## [Exercise goal]
Say how many lines in the entries below mention "MTKRILIVDDEEDIRDVVRVSIEEFAGWLAMTAASGGEGLQIARTEALDVILMDISMPDMDGFQMCEALKADTQTQNIPVVVLTAKALQGDSDRFAKLDVAGVITKPFNPITVWRQVAEIMDWSV", with no other words.

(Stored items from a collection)
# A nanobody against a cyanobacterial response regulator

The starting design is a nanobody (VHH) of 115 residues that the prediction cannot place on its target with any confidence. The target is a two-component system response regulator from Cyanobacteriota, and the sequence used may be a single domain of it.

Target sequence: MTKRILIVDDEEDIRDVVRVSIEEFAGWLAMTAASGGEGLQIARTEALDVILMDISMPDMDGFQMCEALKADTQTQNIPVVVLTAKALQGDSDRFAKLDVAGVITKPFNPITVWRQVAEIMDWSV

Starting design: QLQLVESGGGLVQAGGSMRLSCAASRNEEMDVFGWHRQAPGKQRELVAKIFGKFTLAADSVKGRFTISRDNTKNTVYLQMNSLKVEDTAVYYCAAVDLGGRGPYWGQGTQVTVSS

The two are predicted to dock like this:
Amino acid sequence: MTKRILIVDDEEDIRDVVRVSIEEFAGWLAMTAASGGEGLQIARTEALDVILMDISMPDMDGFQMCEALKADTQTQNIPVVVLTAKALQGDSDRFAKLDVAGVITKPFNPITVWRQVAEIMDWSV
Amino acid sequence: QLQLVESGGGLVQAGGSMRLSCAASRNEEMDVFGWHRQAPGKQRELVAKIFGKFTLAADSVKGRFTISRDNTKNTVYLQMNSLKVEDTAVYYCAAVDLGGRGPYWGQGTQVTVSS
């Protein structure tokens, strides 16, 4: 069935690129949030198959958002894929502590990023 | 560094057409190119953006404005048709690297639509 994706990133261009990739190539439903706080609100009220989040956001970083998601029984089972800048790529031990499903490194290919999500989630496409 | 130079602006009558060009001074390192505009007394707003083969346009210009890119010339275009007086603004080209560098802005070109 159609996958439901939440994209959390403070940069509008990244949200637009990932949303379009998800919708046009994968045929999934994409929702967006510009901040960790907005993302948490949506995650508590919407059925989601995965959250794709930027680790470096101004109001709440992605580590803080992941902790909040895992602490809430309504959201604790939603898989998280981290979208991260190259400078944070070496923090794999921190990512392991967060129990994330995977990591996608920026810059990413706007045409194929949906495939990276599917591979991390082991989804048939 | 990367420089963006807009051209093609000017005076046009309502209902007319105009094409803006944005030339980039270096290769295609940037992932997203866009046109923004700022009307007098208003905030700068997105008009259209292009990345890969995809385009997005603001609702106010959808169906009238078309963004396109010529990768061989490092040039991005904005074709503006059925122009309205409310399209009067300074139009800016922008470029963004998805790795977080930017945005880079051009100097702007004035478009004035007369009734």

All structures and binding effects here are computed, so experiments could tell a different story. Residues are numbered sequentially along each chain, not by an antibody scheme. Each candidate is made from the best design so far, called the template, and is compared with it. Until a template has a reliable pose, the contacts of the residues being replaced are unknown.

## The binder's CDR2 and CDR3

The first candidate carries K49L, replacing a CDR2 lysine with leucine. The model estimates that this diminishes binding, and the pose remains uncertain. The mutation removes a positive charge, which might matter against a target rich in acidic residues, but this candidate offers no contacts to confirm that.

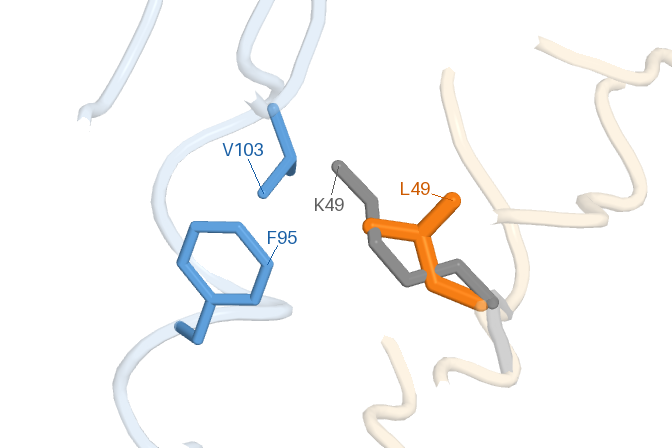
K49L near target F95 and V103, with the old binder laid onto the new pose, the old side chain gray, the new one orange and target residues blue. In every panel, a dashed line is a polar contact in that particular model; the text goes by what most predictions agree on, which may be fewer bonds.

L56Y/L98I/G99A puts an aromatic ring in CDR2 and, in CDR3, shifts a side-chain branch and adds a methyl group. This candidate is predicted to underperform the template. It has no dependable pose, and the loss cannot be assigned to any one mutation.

==

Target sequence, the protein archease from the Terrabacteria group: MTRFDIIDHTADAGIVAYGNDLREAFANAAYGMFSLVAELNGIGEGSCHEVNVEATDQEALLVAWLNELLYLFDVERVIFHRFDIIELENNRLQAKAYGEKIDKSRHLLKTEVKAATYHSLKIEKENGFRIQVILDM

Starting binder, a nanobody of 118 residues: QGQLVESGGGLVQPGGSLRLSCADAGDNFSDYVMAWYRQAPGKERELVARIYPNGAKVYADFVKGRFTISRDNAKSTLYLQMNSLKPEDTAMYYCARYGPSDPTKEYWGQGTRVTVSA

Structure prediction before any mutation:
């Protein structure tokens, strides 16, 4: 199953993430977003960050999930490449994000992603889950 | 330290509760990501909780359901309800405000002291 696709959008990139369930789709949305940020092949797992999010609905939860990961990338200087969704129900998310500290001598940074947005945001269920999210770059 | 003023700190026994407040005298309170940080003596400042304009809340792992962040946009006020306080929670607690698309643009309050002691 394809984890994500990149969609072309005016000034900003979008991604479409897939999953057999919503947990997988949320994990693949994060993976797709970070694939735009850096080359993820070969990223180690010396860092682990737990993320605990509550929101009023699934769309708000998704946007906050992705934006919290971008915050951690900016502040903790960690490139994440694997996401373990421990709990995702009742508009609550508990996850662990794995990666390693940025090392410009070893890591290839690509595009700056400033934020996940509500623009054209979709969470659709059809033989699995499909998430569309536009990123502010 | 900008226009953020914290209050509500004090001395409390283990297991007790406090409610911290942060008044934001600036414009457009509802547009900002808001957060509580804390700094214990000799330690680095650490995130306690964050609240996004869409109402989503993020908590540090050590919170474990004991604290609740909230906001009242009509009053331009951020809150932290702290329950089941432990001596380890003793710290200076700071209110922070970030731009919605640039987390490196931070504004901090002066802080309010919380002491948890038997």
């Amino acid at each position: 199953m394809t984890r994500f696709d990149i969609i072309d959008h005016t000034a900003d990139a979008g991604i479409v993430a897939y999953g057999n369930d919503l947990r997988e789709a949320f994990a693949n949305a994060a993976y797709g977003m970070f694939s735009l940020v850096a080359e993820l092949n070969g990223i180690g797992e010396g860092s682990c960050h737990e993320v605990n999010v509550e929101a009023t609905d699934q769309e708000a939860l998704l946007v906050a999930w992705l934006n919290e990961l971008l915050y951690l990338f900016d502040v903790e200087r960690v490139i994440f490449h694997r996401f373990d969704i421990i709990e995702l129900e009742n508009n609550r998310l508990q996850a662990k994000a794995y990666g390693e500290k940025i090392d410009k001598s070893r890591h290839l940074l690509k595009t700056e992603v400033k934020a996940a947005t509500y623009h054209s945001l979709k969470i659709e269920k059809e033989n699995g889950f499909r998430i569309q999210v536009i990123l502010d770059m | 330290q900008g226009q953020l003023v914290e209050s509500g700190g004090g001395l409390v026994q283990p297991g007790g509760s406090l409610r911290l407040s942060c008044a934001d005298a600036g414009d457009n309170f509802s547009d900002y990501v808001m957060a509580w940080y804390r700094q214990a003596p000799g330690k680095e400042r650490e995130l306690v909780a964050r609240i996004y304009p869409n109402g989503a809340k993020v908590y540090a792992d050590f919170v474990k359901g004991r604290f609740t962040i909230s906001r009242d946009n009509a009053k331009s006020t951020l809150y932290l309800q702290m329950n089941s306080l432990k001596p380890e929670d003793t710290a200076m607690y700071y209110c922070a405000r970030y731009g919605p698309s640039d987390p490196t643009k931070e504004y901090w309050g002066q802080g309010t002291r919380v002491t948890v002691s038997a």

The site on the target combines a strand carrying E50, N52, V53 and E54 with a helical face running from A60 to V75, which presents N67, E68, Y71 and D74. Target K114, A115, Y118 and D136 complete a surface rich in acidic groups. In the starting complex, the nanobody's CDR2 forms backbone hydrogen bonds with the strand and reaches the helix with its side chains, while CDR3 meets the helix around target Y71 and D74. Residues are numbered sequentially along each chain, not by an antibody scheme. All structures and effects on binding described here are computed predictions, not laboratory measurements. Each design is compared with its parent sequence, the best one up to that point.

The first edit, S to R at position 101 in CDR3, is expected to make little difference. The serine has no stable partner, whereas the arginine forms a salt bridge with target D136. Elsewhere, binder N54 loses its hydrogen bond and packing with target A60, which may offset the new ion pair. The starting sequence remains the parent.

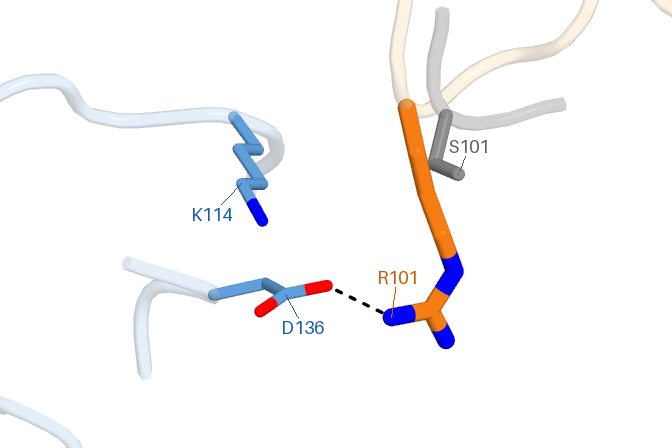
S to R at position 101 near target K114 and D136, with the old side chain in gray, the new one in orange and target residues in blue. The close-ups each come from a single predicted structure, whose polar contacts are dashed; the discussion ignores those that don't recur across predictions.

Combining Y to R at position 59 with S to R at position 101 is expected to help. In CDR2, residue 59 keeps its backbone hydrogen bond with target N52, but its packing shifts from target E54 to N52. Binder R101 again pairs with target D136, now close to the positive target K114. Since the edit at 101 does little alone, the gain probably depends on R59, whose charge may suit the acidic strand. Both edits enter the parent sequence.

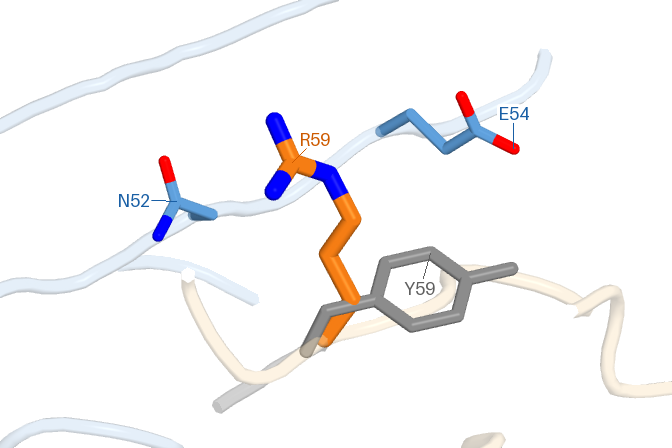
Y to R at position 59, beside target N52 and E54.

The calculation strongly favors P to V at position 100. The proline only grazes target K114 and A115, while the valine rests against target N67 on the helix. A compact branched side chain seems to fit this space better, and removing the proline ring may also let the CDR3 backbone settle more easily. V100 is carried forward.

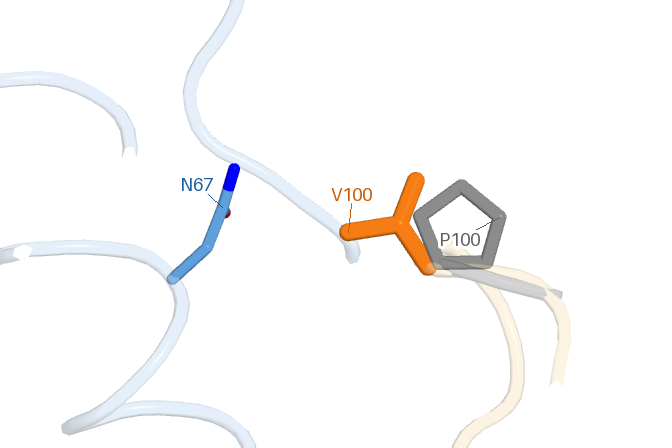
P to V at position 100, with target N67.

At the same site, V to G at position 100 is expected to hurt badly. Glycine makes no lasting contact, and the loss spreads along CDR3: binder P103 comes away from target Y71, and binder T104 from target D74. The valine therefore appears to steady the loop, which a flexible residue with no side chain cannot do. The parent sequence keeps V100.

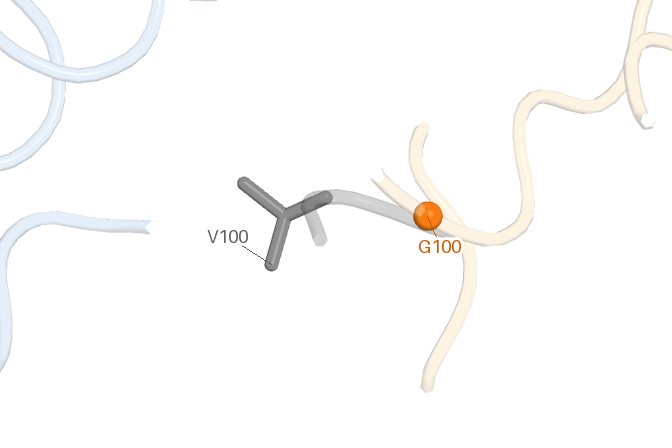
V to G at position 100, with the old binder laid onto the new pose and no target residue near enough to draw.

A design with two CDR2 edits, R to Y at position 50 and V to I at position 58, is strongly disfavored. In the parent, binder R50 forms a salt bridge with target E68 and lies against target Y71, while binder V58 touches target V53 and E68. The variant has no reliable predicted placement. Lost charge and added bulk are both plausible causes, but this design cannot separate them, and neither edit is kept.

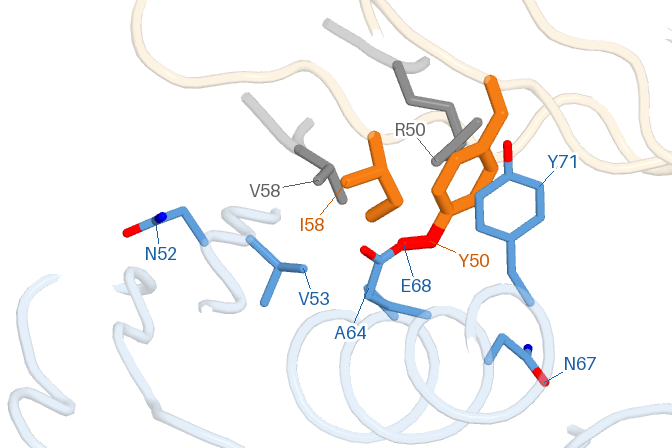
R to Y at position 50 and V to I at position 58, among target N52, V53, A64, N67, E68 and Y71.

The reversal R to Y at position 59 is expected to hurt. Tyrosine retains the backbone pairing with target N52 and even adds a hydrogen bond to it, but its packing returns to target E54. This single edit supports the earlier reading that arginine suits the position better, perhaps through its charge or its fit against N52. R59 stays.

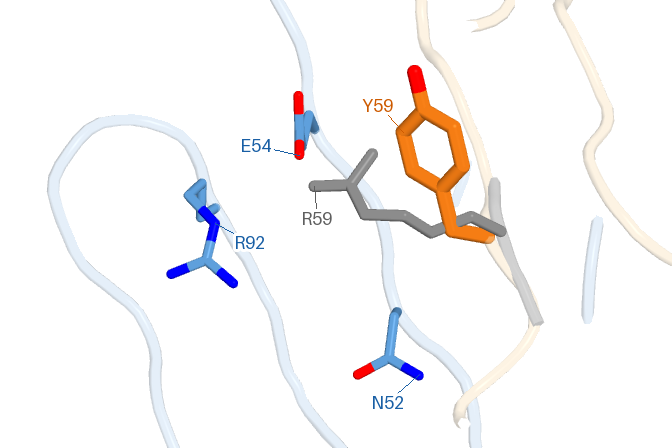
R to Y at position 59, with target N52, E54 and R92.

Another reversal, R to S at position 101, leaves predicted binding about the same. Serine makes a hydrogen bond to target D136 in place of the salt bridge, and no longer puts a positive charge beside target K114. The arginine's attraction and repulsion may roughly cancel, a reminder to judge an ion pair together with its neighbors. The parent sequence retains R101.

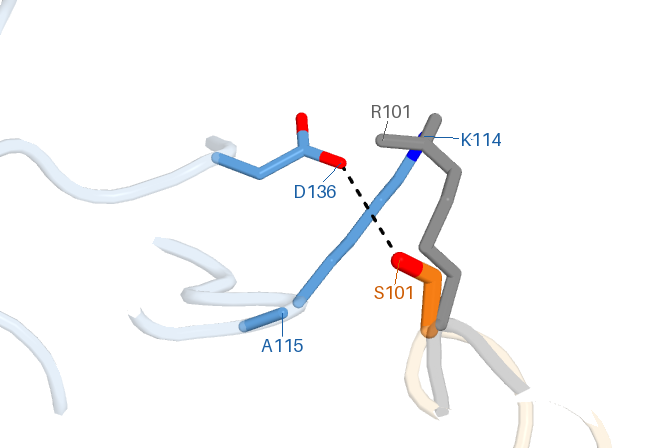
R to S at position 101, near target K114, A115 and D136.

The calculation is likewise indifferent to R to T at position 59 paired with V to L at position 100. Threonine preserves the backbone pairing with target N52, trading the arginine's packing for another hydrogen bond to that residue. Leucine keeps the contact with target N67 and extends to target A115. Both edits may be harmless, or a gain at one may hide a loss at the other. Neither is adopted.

==

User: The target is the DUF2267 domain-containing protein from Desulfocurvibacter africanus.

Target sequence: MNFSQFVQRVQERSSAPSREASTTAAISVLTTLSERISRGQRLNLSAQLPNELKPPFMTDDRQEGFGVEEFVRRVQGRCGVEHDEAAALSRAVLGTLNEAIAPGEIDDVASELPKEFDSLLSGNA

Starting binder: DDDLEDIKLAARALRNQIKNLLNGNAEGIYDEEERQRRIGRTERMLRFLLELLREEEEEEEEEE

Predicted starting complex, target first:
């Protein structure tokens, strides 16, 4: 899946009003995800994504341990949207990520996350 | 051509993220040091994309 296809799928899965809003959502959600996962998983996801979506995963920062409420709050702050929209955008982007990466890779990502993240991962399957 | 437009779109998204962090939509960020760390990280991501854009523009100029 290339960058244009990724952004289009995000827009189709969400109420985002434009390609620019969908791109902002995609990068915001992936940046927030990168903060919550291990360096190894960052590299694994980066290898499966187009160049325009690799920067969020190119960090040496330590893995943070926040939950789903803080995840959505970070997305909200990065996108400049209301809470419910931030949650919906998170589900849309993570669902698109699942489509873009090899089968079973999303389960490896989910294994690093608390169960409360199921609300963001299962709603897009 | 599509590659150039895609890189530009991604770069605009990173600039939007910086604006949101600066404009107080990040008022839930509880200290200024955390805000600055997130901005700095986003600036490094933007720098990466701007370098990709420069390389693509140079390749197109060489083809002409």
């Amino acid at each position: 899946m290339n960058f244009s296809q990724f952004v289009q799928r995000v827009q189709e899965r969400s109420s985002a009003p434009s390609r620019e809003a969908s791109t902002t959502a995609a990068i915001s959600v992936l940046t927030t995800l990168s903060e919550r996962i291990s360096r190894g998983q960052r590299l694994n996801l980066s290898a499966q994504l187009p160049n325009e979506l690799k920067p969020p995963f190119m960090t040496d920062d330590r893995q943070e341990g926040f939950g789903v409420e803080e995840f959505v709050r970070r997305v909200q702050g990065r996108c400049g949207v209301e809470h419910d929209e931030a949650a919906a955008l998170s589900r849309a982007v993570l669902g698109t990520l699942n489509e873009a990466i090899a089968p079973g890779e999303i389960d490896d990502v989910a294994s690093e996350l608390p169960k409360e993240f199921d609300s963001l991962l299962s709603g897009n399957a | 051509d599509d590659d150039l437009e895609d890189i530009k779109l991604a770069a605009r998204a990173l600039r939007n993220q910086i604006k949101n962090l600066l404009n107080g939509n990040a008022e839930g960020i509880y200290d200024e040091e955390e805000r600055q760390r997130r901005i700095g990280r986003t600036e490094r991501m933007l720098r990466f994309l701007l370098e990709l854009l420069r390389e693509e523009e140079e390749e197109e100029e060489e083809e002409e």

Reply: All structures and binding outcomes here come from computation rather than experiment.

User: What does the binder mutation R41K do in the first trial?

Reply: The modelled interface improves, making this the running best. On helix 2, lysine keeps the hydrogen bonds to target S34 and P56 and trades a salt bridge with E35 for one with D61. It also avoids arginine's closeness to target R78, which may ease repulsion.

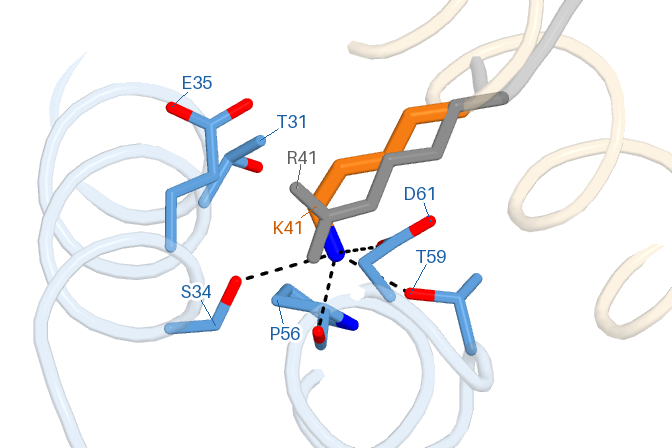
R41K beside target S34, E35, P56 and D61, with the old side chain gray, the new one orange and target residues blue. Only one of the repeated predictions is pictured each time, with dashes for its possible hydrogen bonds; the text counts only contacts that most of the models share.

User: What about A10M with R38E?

## [Solution below]
2